_EXERCISE REQUIREMENTS_
Only the lines from the beginning of the data below through the line that contains "The predicted pose" should be repeated, exactly as written.

_MATERIAL FOR THE TASK_
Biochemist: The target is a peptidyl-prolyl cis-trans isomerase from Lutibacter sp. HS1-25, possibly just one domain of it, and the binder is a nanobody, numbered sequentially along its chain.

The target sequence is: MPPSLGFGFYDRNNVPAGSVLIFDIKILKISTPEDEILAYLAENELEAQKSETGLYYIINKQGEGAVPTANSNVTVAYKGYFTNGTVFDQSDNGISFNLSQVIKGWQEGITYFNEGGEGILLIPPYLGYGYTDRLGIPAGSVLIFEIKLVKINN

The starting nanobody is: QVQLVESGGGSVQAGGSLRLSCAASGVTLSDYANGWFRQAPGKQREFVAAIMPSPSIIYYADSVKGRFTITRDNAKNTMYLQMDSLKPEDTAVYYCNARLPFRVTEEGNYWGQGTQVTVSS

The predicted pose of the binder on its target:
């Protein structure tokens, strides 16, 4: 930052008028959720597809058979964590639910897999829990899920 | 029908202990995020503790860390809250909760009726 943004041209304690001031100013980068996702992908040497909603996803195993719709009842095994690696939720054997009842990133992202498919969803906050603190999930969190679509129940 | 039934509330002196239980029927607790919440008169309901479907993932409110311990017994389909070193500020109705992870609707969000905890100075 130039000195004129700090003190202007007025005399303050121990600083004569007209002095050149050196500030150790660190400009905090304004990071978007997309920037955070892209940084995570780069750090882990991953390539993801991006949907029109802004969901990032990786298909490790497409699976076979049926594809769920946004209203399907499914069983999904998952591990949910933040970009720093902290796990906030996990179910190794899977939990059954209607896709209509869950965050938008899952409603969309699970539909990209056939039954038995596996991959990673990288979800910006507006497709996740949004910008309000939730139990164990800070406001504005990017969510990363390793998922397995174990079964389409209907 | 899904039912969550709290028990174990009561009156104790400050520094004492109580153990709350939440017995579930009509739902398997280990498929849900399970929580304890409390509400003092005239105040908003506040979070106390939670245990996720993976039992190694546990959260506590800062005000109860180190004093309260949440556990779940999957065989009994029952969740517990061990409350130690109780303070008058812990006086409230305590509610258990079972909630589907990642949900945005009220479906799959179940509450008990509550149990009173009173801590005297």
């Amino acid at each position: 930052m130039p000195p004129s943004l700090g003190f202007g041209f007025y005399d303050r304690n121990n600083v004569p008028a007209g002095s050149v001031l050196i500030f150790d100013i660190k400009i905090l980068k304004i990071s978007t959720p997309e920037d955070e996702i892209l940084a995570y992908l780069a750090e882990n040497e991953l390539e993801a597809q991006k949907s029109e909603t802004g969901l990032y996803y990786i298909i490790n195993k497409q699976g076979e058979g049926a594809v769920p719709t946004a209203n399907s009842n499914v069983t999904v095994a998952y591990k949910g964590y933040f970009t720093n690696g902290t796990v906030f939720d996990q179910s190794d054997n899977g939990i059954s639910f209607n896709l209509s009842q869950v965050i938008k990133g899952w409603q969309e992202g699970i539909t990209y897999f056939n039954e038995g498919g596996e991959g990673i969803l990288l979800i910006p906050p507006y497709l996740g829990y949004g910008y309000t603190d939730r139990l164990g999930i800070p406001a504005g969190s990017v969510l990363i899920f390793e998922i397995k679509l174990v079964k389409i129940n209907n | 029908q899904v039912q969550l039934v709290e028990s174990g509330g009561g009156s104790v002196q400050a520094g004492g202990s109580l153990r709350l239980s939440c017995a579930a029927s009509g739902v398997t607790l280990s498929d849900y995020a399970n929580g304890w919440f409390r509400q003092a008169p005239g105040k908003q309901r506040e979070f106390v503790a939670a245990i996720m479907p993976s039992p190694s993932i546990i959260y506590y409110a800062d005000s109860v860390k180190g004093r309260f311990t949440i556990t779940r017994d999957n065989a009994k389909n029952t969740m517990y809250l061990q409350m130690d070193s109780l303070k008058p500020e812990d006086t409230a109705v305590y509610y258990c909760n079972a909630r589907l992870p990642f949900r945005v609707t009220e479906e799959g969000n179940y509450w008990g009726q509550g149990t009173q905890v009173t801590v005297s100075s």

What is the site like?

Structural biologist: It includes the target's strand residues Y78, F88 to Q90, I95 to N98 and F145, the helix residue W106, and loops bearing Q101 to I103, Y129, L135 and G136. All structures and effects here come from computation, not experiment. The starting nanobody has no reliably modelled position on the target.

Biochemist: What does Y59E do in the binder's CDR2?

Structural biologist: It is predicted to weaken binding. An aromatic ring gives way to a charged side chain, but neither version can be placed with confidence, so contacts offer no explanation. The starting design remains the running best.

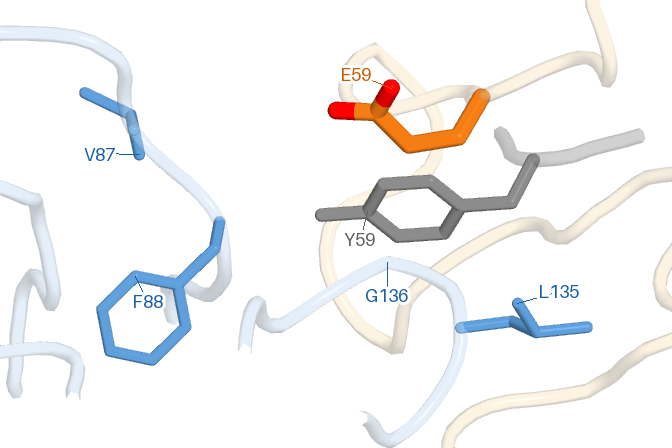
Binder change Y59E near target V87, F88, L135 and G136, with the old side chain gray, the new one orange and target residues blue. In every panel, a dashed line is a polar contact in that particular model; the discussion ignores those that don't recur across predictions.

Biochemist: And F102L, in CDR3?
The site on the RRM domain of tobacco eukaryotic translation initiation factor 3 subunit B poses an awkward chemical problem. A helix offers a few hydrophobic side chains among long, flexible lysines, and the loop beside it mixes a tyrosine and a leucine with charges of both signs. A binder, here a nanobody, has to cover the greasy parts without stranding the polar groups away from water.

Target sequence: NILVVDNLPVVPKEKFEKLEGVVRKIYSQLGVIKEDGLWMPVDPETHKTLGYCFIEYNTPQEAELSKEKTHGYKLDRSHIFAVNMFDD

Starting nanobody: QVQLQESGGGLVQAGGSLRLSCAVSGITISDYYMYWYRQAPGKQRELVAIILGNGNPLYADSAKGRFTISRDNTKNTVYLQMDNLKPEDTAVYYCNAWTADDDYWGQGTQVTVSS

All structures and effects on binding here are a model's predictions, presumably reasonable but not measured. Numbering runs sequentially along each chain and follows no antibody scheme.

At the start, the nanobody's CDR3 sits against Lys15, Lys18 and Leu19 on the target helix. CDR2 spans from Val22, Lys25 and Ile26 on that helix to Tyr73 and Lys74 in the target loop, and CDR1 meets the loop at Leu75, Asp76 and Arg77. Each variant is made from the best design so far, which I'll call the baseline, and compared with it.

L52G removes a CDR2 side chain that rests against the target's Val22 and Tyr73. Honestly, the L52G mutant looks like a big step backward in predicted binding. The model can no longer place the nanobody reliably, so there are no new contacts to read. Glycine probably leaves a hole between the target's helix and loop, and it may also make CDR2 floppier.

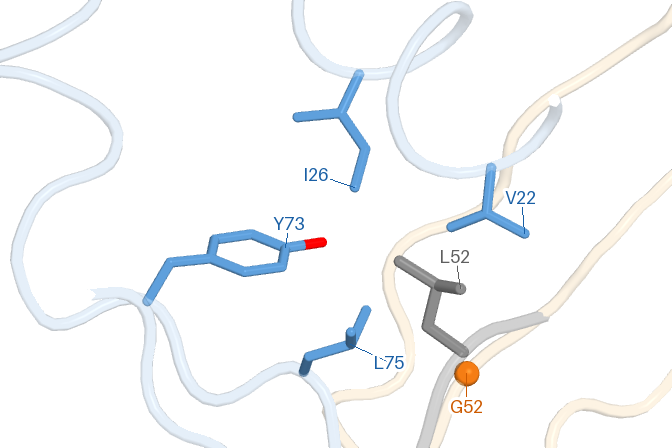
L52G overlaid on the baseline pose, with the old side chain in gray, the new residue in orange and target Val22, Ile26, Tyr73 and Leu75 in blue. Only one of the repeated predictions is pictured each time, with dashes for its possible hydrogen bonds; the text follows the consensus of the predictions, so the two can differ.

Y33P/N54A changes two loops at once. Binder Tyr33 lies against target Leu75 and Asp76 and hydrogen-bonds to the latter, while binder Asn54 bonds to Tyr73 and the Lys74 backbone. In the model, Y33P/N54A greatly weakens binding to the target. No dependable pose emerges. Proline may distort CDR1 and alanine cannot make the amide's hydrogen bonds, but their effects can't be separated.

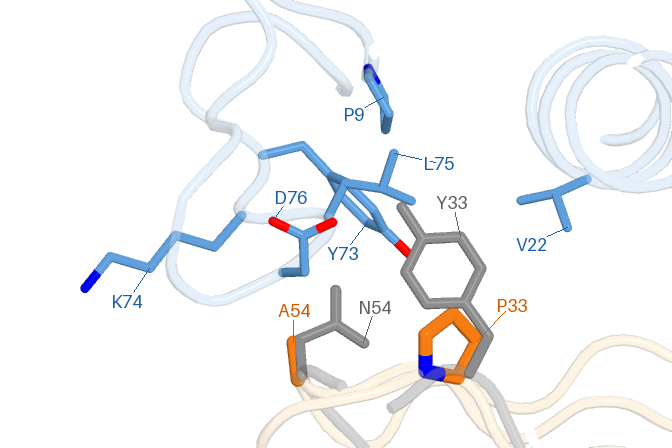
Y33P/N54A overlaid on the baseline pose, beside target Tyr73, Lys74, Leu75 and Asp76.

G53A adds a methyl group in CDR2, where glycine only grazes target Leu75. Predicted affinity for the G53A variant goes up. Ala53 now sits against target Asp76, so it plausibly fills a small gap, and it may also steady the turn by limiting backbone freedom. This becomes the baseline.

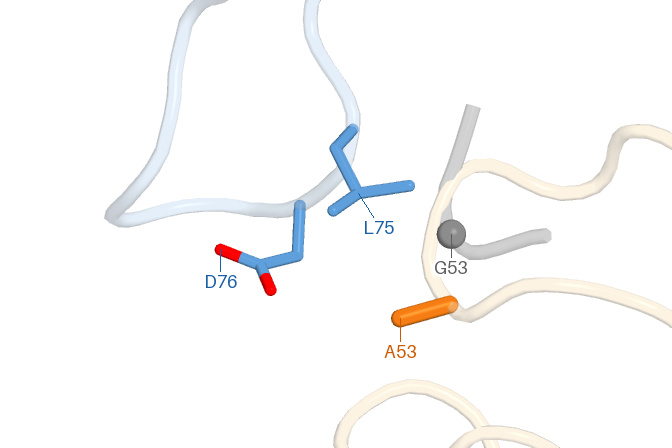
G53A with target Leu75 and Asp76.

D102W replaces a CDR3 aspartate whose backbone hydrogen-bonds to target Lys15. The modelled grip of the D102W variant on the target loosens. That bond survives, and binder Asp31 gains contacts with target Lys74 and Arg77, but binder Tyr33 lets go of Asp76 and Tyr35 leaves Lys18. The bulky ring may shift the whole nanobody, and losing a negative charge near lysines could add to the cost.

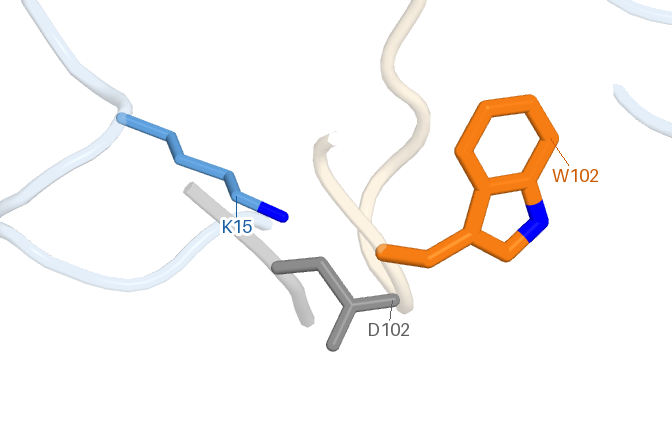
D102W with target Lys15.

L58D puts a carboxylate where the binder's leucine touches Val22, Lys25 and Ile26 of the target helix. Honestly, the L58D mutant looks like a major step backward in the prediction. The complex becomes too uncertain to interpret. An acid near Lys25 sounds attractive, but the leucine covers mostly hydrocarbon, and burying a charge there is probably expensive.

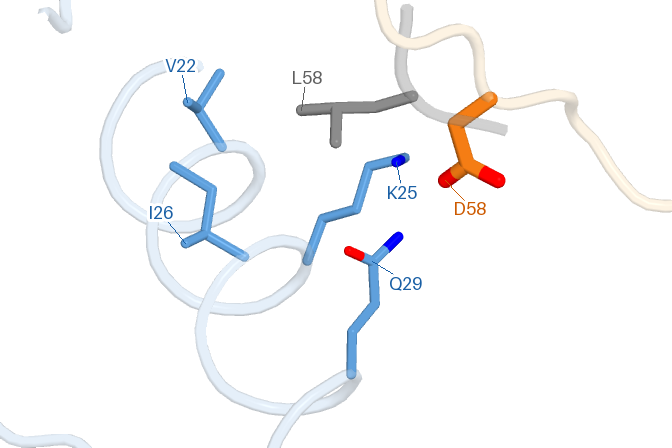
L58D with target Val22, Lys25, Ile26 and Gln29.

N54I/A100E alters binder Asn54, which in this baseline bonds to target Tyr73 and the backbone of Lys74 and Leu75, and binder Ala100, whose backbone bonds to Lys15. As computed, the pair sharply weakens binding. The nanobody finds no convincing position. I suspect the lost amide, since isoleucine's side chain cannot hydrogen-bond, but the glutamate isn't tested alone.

_ANSWER TO THE EXERCISE_
Biochemist: The target is a peptidyl-prolyl cis-trans isomerase from Lutibacter sp. HS1-25, possibly just one domain of it, and the binder is a nanobody, numbered sequentially along its chain.

The target sequence is: MPPSLGFGFYDRNNVPAGSVLIFDIKILKISTPEDEILAYLAENELEAQKSETGLYYIINKQGEGAVPTANSNVTVAYKGYFTNGTVFDQSDNGISFNLSQVIKGWQEGITYFNEGGEGILLIPPYLGYGYTDRLGIPAGSVLIFEIKLVKINN

The starting nanobody is: QVQLVESGGGSVQAGGSLRLSCAASGVTLSDYANGWFRQAPGKQREFVAAIMPSPSIIYYADSVKGRFTITRDNAKNTMYLQMDSLKPEDTAVYYCNARLPFRVTEEGNYWGQGTQVTVSS

The predicted pose of the binder on its target:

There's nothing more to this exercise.